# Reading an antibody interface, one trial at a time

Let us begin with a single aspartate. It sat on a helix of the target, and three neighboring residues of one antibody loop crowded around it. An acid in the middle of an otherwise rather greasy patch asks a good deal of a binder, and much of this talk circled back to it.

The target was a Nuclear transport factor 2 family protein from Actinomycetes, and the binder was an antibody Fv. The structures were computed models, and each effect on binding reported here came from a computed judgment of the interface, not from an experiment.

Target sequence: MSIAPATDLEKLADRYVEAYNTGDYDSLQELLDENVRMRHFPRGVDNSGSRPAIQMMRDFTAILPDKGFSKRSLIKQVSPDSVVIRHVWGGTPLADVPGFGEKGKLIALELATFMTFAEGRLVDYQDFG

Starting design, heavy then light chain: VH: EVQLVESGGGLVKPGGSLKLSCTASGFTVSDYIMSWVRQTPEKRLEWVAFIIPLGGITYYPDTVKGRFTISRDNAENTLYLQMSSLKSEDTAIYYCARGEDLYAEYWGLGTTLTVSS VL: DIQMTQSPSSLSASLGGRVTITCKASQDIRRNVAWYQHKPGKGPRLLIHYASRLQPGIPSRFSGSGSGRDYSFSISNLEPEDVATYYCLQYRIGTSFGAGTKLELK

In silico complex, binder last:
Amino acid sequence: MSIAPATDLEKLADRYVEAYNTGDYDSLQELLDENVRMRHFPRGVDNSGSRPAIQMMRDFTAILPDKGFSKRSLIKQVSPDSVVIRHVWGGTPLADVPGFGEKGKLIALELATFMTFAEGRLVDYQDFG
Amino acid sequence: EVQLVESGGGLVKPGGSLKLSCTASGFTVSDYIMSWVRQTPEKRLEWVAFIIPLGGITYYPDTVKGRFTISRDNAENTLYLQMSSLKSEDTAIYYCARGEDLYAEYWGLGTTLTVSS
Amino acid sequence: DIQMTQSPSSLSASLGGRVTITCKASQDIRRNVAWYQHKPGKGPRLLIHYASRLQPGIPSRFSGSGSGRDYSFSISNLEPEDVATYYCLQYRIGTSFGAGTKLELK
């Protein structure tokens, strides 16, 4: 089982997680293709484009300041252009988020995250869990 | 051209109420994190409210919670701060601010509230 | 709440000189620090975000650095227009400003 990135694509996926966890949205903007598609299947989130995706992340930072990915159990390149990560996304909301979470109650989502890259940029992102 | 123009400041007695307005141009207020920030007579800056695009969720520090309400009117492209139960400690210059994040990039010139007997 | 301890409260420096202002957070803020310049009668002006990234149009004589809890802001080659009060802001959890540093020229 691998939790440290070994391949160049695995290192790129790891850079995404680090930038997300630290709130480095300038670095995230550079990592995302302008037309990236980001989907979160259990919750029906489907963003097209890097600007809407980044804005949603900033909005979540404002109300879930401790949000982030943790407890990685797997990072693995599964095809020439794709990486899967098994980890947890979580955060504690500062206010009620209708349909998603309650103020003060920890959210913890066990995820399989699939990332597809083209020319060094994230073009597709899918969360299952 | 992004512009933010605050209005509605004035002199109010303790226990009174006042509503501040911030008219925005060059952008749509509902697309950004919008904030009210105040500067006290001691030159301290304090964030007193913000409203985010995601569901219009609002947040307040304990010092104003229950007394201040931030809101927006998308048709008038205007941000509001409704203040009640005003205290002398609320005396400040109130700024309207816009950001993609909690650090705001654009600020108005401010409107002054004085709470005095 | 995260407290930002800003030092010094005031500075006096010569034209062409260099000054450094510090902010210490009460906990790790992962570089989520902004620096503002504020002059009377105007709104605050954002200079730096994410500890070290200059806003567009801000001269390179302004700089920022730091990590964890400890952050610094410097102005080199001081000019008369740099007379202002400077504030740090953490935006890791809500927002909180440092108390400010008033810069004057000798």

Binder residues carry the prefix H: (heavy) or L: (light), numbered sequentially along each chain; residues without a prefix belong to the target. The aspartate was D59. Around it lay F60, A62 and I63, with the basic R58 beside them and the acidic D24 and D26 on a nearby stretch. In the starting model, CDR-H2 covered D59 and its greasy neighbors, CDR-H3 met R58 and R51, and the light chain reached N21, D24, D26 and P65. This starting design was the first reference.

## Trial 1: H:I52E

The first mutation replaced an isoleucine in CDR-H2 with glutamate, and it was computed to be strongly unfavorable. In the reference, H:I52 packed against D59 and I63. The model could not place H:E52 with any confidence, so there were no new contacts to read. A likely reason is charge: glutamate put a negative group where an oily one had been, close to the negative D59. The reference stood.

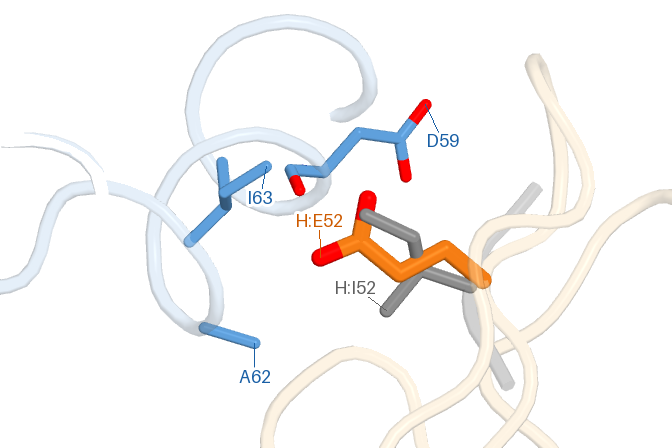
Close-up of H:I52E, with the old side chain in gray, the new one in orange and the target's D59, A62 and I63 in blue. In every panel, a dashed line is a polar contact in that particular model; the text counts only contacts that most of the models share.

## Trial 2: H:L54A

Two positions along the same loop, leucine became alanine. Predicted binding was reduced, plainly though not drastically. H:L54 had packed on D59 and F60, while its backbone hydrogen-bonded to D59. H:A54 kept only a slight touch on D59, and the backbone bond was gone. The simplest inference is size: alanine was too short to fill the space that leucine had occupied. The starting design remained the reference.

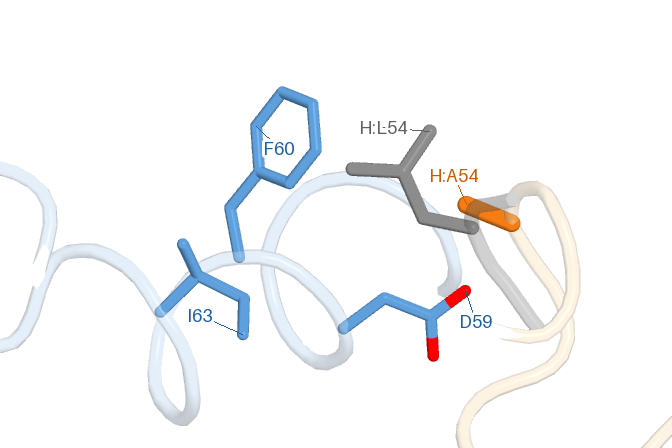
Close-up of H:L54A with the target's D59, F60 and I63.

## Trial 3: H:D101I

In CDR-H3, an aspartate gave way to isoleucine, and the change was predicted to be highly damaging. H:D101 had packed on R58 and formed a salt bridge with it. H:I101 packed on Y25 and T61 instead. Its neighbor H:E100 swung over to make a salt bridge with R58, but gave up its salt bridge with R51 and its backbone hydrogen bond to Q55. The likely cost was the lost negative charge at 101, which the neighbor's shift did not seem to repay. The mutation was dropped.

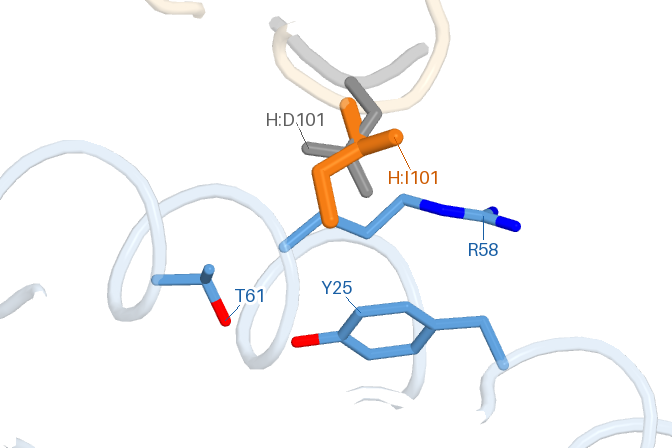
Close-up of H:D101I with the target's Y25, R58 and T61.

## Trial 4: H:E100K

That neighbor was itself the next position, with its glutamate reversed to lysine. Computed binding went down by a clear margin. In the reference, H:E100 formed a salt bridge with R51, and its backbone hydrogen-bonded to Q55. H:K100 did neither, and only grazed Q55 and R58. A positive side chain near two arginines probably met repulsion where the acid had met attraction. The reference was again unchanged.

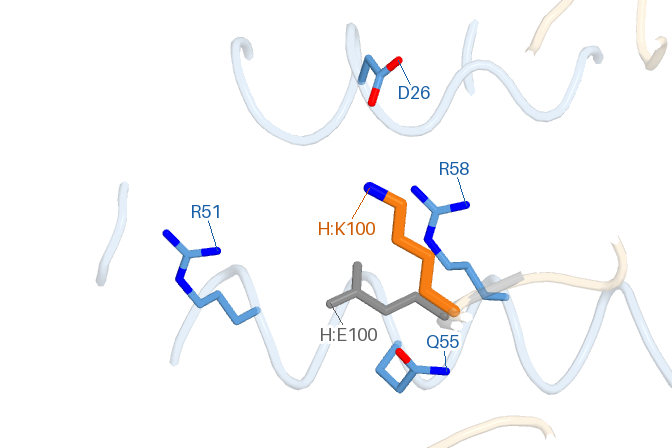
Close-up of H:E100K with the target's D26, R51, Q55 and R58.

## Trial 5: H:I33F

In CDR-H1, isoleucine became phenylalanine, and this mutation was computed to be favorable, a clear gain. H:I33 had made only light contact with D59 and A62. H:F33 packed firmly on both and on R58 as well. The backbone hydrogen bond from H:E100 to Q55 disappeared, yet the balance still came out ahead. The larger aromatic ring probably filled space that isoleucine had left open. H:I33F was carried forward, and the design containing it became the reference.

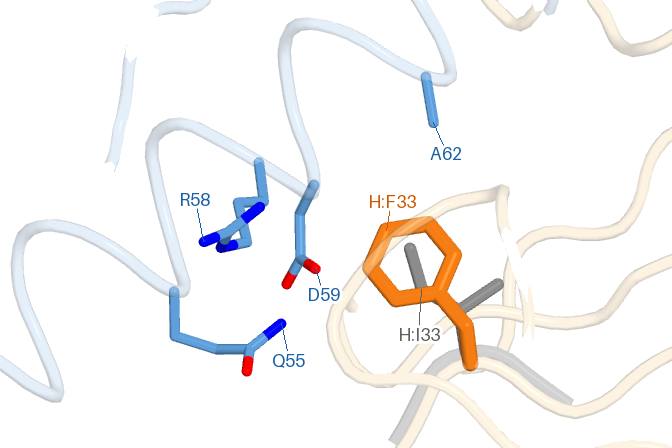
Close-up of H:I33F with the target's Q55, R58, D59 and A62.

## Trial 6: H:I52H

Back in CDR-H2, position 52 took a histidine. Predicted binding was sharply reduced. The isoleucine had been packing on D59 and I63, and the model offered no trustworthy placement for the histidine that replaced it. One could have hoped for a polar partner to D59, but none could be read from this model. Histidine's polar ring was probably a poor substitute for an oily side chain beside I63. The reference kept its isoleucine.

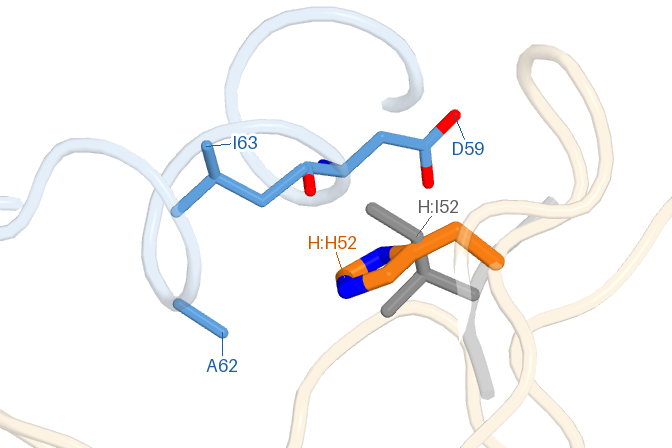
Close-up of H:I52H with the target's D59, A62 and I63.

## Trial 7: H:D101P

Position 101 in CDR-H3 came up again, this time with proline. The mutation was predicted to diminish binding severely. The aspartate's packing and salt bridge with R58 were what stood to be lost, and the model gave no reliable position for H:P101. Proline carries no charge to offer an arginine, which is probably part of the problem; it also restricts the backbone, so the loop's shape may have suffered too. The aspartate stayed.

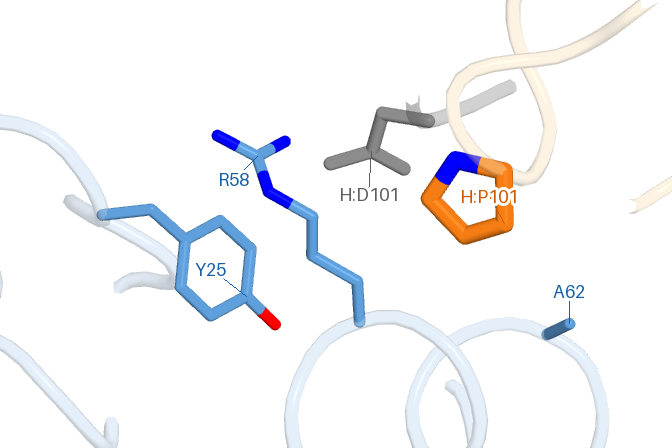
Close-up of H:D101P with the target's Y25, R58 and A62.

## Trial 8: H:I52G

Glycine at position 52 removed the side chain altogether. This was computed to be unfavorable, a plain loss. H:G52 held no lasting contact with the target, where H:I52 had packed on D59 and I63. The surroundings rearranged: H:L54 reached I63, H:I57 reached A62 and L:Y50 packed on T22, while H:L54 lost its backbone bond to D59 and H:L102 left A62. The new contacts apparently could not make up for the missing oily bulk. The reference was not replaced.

********

### WHAT YOU NEED TO DO
Print exactly, with no pictures, the lines above from the one that holds "Two positions along" through the one that holds "## Trial 4: H:E100K", both of them included.

### WORKED SOLUTION
Two positions along the same loop, leucine became alanine. Predicted binding was reduced, plainly though not drastically. H:L54 had packed on D59 and F60, while its backbone hydrogen-bonded to D59. H:A54 kept only a slight touch on D59, and the backbone bond was gone. The simplest inference is size: alanine was too short to fill the space that leucine had occupied. The starting design remained the reference.

Close-up of H:L54A with the target's D59, F60 and I63.

## Trial 3: H:D101I

In CDR-H3, an aspartate gave way to isoleucine, and the change was predicted to be highly damaging. H:D101 had packed on R58 and formed a salt bridge with it. H:I101 packed on Y25 and T61 instead. Its neighbor H:E100 swung over to make a salt bridge with R58, but gave up its salt bridge with R51 and its backbone hydrogen bond to Q55. The likely cost was the lost negative charge at 101, which the neighbor's shift did not seem to repay. The mutation was dropped.

Close-up of H:D101I with the target's Y25, R58 and T61.

## Trial 4: H:E100K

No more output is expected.